We have developed a graphical user interface to make the use of algorithm convenient for other researchers. The inputs required include genome and CDS files for a given organism, which can be easily obtained from NCBI. The algorithm will output the top 10 ASD candidates for a given strain.
Our project will ultimately consist of a combined orthogonal transcription-translation system (Figure 5). Orthogonal transcription system, involving modified UBER is used to transcribe the genes under T7 promoter, including T7 RNAP, mKate2 reporter, TetR repressor, and the orthogonal 16S rRNA. Orthogonal ribosomes created through association of the altered 16S rRNA with large ribosomal subunit selectively translate the reporter mRNA containing the orthogonal ribosome binding site.

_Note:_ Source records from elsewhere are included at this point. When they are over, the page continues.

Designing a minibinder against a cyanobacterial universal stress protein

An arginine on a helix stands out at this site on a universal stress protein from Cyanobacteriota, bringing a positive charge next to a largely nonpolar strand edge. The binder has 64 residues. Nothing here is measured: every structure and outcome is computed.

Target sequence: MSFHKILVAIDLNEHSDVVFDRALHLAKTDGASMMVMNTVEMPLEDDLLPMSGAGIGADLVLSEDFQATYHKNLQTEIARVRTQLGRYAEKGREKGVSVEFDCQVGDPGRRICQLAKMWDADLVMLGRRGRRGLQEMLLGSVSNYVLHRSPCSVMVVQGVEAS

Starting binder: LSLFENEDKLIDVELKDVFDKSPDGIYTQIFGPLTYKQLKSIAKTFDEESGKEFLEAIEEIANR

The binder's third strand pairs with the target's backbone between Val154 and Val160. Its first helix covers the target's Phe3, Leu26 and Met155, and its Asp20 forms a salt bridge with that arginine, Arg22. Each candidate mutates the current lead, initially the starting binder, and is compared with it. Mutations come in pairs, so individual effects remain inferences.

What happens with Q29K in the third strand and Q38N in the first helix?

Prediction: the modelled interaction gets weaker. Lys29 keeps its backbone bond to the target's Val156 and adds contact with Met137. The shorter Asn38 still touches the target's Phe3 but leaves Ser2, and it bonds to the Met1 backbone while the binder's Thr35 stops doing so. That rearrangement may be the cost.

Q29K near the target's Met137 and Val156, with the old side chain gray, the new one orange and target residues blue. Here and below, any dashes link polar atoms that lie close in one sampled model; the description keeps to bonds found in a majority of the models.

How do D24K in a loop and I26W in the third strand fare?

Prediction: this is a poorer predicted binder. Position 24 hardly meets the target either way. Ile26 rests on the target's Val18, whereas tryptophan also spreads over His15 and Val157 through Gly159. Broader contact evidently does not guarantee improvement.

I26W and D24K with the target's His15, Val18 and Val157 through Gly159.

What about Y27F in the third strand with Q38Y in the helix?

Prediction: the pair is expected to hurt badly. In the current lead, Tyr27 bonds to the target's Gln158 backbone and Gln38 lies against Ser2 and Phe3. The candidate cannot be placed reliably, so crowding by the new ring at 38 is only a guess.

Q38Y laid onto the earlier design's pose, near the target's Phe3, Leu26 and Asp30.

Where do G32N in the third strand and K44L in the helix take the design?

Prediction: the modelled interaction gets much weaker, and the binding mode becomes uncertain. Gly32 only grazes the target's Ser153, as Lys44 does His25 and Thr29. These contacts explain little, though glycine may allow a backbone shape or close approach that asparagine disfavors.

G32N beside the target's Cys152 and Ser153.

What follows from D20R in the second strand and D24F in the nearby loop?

This design ensures that native RNA polymerases and ribosomes minimally interact with our system, reducing the unwanted interactions between cricut expression and host processes. As shown in the models from Darlington et al.4, the minimization of crosstalk between host and synthetic processes is desirable as it decreases gene coupling, decreases mutation rate, and decreases sensitivity to changes in nutrient availability in E. coli without adversely affecting cell growth.
Figure 5: Orthogonal transcription-translation system.
Modeling
The design for our model requires three primary features: orthogonal expression, physiological output, and adjustable parameters to change host species. We base our model on that used in Darlington et al. 4. This model incorporates a system of ordinary differential equations that describe simplified energy production, ribosome synthesis, translation of host and circuit genes, and cell growth. In addition, the model includes orthogonal translation by allowing orthogonal 16S rRNAs to compete with host rRNAs in ribosome synthesis.

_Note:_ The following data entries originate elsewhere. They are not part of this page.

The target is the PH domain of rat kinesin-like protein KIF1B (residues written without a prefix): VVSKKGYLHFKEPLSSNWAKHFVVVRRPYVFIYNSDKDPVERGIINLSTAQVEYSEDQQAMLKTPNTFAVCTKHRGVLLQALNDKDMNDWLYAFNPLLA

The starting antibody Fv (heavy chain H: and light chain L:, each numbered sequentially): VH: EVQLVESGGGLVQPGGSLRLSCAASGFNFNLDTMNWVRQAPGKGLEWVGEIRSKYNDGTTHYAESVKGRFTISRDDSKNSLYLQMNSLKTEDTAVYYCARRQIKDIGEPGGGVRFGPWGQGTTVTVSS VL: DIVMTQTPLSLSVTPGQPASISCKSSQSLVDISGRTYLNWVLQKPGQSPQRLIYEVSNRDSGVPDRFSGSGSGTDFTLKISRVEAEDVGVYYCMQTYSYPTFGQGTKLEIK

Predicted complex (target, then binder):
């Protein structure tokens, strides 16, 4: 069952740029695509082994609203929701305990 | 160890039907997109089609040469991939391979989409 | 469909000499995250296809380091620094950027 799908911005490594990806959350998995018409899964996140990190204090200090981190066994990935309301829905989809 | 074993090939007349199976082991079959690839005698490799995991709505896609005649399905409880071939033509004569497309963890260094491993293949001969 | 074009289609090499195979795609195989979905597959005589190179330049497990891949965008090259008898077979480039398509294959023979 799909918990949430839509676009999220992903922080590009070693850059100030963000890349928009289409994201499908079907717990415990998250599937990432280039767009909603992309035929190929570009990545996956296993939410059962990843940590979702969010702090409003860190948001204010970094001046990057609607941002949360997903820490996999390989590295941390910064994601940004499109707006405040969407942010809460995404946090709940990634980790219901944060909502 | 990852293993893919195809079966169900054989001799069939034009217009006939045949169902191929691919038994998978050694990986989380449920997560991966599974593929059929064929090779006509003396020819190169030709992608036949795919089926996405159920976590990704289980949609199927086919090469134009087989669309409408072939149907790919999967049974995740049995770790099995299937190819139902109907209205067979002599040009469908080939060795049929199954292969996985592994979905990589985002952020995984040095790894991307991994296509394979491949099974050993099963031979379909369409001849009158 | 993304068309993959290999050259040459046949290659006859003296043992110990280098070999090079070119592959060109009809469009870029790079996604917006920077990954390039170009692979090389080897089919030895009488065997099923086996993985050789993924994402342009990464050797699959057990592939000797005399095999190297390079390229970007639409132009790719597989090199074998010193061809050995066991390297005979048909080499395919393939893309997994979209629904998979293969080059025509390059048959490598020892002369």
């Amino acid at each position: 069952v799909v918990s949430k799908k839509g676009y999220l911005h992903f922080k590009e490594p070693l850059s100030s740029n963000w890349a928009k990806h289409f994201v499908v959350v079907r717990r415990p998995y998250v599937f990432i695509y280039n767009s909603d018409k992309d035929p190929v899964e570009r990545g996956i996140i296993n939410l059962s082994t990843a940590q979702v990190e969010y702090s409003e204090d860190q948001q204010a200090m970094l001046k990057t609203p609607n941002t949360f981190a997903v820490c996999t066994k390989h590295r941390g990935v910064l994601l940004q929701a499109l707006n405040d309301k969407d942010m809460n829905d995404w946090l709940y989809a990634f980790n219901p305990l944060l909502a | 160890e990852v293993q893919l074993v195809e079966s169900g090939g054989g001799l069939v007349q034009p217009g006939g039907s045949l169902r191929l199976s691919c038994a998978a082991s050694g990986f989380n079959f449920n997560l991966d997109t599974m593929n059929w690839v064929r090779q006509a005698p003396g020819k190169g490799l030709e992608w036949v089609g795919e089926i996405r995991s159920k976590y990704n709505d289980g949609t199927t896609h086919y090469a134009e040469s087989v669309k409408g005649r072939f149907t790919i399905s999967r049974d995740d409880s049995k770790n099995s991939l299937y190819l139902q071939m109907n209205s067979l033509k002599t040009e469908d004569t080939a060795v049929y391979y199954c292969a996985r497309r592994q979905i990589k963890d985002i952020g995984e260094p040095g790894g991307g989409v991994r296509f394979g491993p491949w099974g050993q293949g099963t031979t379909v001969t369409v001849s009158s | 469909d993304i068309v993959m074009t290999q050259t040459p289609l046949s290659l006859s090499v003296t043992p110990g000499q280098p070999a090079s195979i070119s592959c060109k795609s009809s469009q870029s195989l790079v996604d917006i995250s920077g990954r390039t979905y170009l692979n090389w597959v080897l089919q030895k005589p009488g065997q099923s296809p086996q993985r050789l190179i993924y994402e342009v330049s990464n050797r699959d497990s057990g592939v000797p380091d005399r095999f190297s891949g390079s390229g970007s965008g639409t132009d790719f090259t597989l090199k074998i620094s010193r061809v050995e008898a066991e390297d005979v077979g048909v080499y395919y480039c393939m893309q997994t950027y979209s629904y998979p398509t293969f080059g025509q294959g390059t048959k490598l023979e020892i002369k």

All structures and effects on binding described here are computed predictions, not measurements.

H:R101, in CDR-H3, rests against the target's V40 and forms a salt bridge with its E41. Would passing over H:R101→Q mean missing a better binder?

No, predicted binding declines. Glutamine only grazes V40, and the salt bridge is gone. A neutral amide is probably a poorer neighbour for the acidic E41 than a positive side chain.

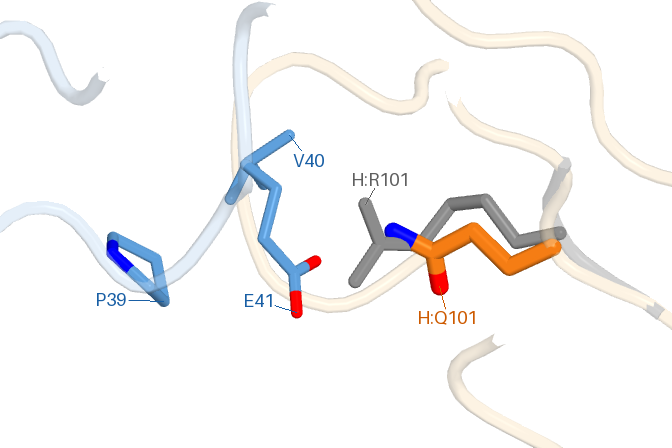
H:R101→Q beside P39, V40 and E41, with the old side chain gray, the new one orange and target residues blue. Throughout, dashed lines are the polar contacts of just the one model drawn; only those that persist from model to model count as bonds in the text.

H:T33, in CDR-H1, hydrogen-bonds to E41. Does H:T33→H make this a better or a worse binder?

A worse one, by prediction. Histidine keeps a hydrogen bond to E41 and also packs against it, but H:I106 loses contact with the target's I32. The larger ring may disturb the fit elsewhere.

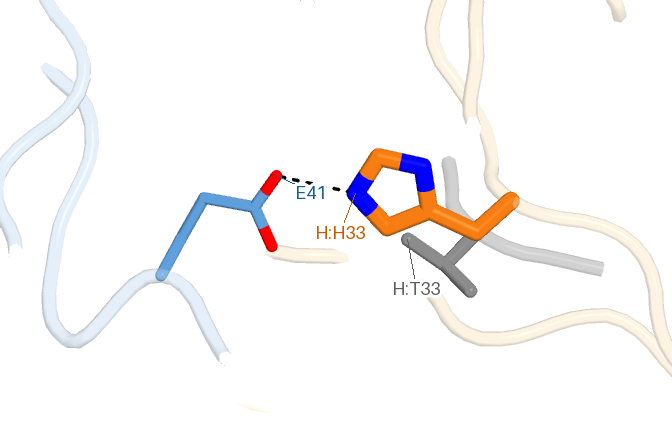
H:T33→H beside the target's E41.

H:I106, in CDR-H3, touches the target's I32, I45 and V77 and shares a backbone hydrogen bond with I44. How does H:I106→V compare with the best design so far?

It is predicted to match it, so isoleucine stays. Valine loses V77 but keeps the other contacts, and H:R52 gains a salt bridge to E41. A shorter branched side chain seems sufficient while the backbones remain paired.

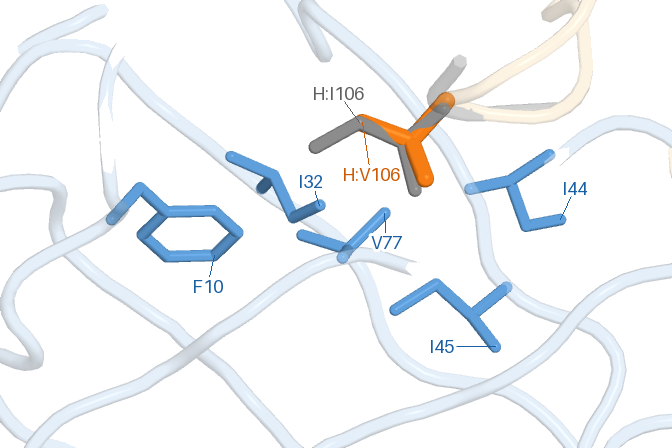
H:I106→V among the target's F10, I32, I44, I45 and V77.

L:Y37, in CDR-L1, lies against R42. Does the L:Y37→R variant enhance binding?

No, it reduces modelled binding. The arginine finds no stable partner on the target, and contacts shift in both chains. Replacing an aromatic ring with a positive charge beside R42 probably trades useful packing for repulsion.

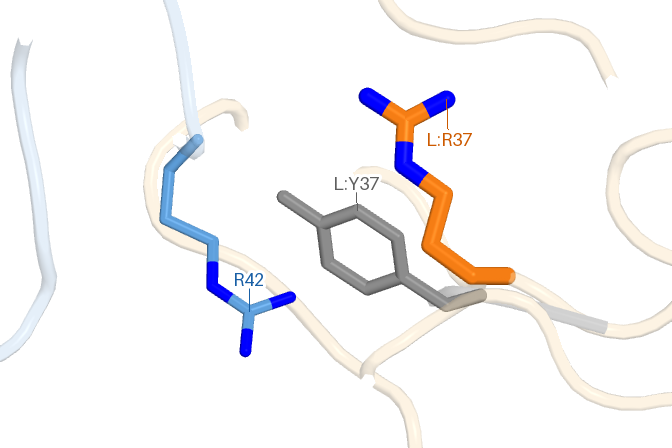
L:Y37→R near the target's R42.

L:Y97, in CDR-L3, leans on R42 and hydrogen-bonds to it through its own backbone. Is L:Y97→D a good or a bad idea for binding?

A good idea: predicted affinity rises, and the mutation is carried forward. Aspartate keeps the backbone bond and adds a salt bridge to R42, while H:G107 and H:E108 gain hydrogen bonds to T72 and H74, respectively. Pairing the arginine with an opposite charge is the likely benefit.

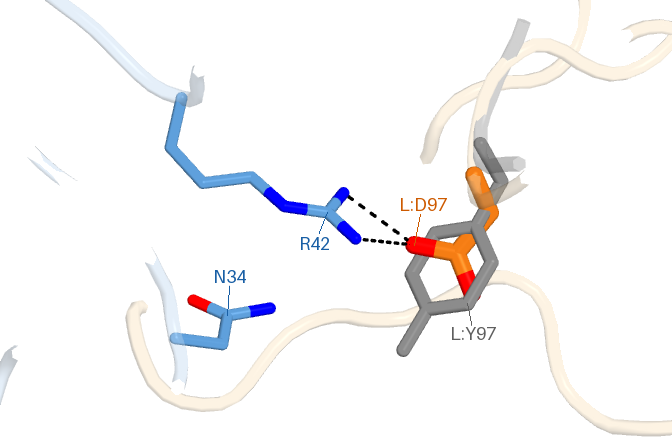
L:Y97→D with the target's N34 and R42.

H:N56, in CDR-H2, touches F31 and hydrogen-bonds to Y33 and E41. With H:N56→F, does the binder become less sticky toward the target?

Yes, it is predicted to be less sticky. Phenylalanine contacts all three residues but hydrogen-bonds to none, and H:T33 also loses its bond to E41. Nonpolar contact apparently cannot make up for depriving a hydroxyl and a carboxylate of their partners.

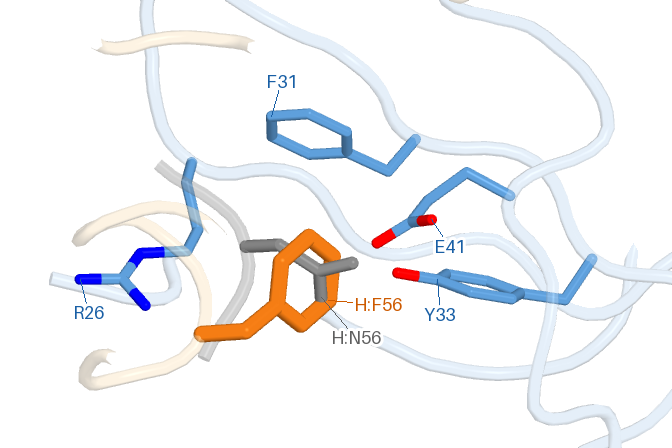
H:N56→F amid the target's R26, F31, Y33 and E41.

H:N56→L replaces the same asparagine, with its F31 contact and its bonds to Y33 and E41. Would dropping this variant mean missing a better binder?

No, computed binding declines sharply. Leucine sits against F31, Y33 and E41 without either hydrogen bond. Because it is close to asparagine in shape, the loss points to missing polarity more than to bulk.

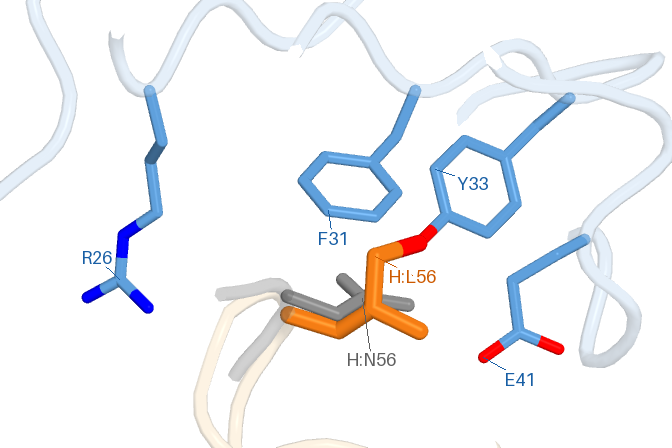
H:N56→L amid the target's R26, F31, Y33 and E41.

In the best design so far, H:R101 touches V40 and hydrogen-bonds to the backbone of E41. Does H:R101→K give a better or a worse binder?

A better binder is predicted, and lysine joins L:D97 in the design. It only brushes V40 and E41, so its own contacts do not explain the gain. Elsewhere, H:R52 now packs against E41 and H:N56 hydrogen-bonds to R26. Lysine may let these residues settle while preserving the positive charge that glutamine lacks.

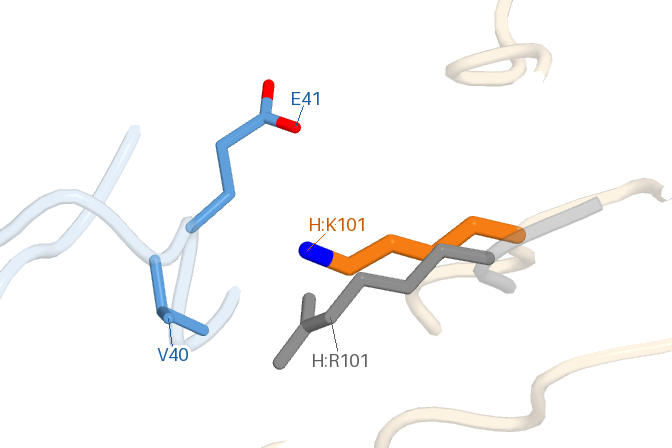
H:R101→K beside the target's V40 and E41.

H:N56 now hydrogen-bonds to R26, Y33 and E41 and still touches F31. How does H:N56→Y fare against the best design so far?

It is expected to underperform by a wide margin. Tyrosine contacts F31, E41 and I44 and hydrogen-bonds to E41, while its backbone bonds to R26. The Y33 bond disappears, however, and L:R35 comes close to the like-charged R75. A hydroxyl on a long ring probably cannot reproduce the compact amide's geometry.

We extend the model to incorporate RNA transcription in order to more naturally model orthogonal transcription with T7 RNA polymerases. Transcription follows Michaelis-Menten kinetics based on the concentration of polymerase molecules in the cell, and we choose constants to reproduce accurate steady-state behavior. Since translation is the most energy intensive process in E. coli 5, we assume in our model that transcription does not use cellular energy. We also include transcription and translation of RNA polymerase genes to produce feedback behavior. Our model predicted that low levels of orthogonal 16S rRNA transcription will results in reduced PORTAL sensitivity to parameter changes, which informed our choice to put 16S rRNA under IPTG-inducible promoter in order to allow the control over the levels of 16S rRNA produced. Click here to learn more about our model.
Figure 6: Main components of the model. The model includes metabolism, host expression, circuit expression, and orthogonal expression.
References
[1] Aedo, S. J., Gelderman, G., & Brynildsen, M. P. (2017). Tackling host–circuit give and take. Nature Microbiology , 2(12), 1584–1585.
[2] Kushwaha, M., & Salis, H. M. (2015). A portable expression resource for engineering cross-species genetic circuits and pathways. Nature Communications, 6(1), 7832.
[3] Chubiz, L. M., & Rao, C. V. (2008). Computational design of orthogonal ribosomes.Nucleic Acids Research, 36(12).
[4] Darlington, A.P.S., Kim, J., Jiménez, J.I., & Bates, D.G. (2018). Dynamic allocation of orthogonal ribosomes facilitates uncoupling of co-expressed genes. Nature Communications, 9, 695.
[5] Weiße, A.Y., Oyarzún, D.A., Danos, V., Swain, P.S. (2015). Mechanistic links between cellular trade-offs, gene expression, and growth. Proc. Natl. Acad. Sci. USA , 112(9), 1038-47.